• _RECORDS TO USE_
·····

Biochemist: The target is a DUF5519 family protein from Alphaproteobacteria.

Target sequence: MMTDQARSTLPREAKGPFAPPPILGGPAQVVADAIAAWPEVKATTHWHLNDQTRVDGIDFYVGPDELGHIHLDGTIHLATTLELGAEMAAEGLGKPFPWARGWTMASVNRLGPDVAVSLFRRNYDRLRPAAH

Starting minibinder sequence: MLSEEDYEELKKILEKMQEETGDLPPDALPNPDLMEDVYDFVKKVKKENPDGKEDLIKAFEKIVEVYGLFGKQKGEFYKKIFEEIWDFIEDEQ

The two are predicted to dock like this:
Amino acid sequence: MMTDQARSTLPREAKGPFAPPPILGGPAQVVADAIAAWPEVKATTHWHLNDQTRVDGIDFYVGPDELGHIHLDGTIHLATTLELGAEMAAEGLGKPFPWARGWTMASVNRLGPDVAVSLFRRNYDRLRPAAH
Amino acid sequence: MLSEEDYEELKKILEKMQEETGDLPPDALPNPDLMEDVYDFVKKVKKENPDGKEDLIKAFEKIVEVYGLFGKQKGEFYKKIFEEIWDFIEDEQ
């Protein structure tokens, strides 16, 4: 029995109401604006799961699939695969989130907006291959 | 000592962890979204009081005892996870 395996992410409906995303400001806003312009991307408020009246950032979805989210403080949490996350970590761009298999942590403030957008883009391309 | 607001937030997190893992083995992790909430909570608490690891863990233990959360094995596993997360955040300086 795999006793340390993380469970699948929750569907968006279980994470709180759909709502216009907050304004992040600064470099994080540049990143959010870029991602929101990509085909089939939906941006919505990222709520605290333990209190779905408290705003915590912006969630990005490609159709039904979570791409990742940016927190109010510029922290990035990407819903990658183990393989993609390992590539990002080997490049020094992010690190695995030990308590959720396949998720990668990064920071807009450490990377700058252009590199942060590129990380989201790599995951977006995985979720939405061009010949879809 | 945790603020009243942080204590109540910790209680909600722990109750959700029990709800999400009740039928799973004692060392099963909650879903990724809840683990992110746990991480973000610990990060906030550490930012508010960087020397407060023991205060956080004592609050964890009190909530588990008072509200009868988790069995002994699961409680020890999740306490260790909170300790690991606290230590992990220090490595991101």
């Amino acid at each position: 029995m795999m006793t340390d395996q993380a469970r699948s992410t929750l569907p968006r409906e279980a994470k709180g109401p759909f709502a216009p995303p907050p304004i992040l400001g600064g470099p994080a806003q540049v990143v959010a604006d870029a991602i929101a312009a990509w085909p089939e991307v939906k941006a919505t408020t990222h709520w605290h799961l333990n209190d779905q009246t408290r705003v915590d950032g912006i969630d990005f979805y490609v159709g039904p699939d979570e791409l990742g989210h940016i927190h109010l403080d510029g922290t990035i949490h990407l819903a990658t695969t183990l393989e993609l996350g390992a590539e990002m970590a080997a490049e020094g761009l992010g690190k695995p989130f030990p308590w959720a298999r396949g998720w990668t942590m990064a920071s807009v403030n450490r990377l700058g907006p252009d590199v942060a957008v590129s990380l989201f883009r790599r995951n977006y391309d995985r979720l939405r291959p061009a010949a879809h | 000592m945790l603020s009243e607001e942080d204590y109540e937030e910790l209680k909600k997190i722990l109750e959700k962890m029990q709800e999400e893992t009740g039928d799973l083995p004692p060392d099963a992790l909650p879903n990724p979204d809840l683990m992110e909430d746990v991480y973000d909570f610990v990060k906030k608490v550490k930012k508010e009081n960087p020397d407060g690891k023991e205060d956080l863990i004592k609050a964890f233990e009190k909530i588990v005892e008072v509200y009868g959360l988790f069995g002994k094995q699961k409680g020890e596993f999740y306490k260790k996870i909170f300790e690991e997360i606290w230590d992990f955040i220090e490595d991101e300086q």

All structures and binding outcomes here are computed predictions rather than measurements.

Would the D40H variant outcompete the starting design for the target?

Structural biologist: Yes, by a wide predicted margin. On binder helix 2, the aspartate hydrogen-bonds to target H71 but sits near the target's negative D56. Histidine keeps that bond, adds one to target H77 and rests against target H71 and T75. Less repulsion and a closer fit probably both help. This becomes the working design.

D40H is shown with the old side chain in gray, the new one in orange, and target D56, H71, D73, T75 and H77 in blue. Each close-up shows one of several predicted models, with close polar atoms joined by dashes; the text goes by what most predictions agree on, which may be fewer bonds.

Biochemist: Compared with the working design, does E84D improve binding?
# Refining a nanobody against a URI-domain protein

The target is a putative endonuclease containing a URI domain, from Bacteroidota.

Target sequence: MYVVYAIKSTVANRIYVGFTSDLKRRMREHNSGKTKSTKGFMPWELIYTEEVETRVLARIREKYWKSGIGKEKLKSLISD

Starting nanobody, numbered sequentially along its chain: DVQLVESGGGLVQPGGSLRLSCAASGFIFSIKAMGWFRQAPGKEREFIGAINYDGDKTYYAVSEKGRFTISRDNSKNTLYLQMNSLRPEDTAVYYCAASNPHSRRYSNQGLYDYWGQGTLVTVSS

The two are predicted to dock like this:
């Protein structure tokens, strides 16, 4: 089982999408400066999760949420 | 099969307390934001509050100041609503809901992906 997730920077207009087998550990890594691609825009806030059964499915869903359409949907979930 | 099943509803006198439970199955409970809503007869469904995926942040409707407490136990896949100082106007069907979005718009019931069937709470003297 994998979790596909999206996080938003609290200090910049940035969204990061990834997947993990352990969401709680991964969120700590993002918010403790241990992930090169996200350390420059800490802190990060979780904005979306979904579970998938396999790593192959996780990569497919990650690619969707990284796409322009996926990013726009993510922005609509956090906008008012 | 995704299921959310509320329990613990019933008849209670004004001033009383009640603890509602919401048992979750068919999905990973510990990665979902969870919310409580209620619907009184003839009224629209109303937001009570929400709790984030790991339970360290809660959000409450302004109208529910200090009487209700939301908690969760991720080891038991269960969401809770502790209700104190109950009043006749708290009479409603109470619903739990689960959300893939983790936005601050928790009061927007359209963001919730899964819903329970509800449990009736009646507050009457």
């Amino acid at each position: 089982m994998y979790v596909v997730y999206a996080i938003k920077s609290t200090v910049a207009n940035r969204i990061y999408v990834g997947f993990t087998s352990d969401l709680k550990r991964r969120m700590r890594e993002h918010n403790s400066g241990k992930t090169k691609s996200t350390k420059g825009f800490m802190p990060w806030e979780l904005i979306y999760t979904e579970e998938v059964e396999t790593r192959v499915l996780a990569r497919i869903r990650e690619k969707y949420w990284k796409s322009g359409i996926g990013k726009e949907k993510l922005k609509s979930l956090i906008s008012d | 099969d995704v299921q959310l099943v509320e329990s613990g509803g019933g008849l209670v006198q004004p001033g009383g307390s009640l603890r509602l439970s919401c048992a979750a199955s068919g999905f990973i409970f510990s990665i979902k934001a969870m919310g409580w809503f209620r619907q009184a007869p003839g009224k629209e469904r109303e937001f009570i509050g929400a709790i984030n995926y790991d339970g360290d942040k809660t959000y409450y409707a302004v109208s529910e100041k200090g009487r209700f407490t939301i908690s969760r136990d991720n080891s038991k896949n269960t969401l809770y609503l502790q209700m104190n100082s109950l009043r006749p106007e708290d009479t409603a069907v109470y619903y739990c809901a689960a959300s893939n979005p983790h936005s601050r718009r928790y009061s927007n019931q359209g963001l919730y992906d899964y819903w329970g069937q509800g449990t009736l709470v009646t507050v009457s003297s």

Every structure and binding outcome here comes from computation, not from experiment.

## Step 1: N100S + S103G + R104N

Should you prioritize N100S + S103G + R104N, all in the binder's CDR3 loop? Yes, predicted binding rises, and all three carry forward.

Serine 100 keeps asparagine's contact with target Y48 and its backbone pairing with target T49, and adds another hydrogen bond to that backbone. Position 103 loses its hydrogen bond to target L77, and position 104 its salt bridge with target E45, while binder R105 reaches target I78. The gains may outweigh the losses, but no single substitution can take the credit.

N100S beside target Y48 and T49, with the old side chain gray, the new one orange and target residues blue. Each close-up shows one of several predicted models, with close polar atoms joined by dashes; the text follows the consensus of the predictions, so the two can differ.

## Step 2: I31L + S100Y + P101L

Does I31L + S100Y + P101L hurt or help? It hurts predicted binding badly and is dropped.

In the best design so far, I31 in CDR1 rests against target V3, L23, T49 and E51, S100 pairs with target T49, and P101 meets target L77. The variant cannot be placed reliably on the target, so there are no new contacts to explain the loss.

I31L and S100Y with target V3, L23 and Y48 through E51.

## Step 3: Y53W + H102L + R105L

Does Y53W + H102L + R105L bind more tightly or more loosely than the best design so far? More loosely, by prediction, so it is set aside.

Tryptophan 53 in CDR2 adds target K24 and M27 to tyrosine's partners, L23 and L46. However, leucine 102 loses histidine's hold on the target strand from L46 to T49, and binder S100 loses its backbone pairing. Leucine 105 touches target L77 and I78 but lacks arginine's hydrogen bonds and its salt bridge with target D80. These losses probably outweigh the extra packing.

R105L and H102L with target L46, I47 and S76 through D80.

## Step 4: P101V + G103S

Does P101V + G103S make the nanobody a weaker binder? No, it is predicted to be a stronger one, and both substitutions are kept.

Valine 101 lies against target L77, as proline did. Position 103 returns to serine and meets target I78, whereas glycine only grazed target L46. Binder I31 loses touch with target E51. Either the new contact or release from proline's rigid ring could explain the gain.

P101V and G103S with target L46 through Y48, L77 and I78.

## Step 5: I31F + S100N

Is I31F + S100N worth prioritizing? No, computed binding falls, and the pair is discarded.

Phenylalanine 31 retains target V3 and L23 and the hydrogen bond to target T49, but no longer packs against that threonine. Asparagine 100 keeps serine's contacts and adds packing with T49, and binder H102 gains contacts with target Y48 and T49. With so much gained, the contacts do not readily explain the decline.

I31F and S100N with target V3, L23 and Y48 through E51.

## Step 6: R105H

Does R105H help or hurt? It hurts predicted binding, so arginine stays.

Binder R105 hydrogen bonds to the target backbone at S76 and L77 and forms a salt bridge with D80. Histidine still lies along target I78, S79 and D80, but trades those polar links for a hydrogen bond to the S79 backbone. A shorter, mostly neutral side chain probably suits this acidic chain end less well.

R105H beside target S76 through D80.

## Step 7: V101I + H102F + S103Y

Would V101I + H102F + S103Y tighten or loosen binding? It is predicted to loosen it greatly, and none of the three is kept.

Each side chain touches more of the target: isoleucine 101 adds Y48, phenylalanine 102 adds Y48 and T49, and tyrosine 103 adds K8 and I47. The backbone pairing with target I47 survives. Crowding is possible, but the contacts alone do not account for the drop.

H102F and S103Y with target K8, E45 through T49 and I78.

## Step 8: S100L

·····

• _EXERCISE DIRECTIONS_
Each line in the listing above from the one containing "Does R105H help" through the one containing "Binder R105 hydrogen" should be repeated exactly, and no other line.

• _PROBLEM SOLUTION_
Does R105H help or hurt? It hurts predicted binding, so arginine stays.

Binder R105 hydrogen bonds to the target backbone at S76 and L77 and forms a salt bridge with D80. Histidine still lies along target I78, S79 and D80, but trades those polar links for a hydrogen bond to the S79 backbone. A shorter, mostly neutral side chain probably suits this acidic chain end less well.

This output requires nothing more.